*Exercise brief*.
Scan the entries for lines with the word "MVMTITIYSRPGCHLCDEMKAVVTRTLERAGGDVRVEEVDISTDRDLEARYGLEIPVLLVSGRKVAKYRISEQELLRVIDQPQ", then copy those lines.

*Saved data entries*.
↓
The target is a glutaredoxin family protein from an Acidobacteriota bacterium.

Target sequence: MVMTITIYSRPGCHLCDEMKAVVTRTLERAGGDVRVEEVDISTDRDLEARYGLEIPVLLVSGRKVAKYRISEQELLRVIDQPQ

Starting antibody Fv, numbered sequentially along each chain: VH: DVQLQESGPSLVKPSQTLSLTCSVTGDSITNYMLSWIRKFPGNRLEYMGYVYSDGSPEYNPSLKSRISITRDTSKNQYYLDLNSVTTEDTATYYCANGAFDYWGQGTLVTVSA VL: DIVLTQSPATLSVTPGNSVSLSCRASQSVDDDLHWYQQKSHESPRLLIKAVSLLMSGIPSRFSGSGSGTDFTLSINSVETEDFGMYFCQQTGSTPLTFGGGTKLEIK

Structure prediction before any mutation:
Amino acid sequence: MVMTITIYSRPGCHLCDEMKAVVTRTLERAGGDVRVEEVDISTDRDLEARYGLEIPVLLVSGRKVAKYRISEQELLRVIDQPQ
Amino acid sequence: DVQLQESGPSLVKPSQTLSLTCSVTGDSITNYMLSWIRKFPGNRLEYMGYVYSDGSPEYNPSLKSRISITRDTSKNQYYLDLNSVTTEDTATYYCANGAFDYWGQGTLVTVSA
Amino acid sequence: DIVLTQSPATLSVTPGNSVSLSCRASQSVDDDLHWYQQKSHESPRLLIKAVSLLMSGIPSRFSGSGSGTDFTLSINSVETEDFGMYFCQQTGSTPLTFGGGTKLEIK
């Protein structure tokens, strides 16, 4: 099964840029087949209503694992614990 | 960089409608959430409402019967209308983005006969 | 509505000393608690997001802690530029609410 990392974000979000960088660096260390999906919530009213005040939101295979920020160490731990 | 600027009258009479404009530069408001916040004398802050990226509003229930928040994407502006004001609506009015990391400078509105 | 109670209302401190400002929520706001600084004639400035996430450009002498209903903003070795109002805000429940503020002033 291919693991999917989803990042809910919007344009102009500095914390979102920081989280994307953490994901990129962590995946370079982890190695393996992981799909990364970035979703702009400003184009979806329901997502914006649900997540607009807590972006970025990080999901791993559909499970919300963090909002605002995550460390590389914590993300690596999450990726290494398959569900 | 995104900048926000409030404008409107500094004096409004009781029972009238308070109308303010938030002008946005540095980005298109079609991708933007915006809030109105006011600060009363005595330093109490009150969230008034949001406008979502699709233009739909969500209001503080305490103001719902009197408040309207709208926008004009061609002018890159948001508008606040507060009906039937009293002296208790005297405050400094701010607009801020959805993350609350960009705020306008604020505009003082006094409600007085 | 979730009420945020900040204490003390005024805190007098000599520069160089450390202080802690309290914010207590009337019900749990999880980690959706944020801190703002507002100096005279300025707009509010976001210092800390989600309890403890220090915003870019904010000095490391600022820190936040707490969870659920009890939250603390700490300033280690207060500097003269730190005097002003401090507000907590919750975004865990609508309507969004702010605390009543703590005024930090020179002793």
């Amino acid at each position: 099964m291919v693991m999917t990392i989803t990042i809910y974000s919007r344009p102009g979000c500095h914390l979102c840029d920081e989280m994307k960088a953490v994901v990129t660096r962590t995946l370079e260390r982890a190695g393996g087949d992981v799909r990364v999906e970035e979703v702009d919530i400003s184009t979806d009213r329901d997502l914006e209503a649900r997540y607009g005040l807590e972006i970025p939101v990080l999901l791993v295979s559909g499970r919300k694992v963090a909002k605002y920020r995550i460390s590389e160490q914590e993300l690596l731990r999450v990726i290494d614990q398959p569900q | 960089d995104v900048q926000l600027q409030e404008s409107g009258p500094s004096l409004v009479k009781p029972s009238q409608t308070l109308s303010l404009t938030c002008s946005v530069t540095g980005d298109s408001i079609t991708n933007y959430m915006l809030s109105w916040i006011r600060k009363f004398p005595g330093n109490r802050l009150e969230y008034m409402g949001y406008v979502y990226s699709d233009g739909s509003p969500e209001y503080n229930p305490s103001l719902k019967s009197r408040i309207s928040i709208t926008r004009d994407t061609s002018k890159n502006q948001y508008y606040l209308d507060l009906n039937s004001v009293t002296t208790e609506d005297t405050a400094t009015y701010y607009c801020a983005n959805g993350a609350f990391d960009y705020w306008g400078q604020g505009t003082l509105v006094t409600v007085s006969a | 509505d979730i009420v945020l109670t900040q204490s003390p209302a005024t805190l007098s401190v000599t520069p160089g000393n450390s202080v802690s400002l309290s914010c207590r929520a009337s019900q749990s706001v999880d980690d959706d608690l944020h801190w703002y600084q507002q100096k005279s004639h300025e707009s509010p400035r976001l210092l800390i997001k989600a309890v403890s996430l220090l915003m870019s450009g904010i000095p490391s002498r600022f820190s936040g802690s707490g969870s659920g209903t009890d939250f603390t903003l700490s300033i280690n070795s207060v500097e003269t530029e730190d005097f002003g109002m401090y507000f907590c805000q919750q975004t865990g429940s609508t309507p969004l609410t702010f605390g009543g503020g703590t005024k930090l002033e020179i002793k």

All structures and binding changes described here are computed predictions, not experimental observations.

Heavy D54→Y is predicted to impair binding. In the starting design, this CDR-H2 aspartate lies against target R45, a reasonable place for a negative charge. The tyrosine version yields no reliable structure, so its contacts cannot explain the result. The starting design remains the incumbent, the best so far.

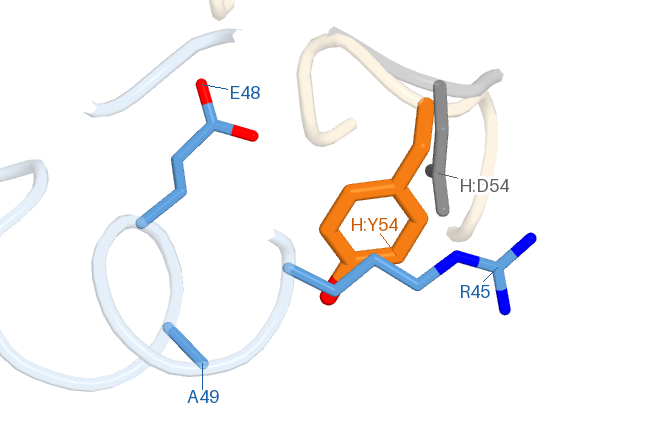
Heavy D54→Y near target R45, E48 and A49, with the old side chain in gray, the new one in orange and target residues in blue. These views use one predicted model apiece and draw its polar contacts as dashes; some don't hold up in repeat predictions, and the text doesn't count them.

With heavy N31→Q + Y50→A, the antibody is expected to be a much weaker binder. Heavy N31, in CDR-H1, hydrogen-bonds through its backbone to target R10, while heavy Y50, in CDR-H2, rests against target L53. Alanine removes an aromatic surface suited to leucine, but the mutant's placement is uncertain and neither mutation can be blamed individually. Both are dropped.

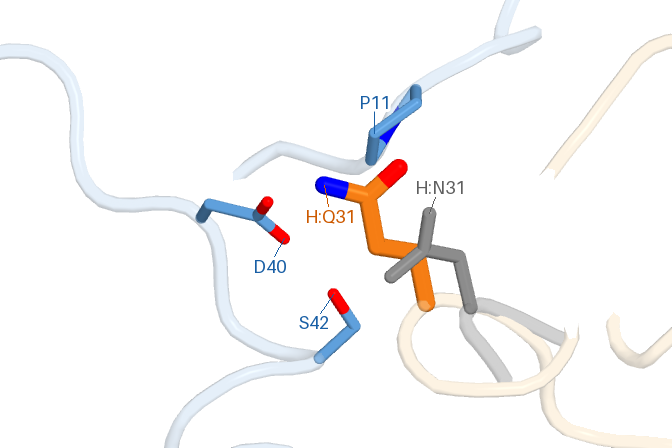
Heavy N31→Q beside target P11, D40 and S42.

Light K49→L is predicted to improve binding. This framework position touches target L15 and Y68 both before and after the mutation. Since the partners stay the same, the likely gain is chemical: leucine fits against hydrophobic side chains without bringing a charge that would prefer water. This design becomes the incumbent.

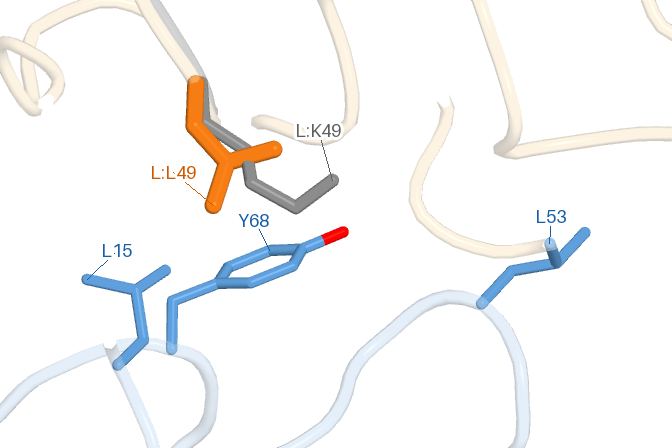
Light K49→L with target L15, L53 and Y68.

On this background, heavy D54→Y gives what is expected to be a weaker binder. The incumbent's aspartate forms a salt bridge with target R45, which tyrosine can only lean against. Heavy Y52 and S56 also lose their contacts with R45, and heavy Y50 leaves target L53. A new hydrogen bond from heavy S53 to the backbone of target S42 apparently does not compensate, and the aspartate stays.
↑
*Response box*.
Target sequence: MVMTITIYSRPGCHLCDEMKAVVTRTLERAGGDVRVEEVDISTDRDLEARYGLEIPVLLVSGRKVAKYRISEQELLRVIDQPQ
Amino acid sequence: MVMTITIYSRPGCHLCDEMKAVVTRTLERAGGDVRVEEVDISTDRDLEARYGLEIPVLLVSGRKVAKYRISEQELLRVIDQPQ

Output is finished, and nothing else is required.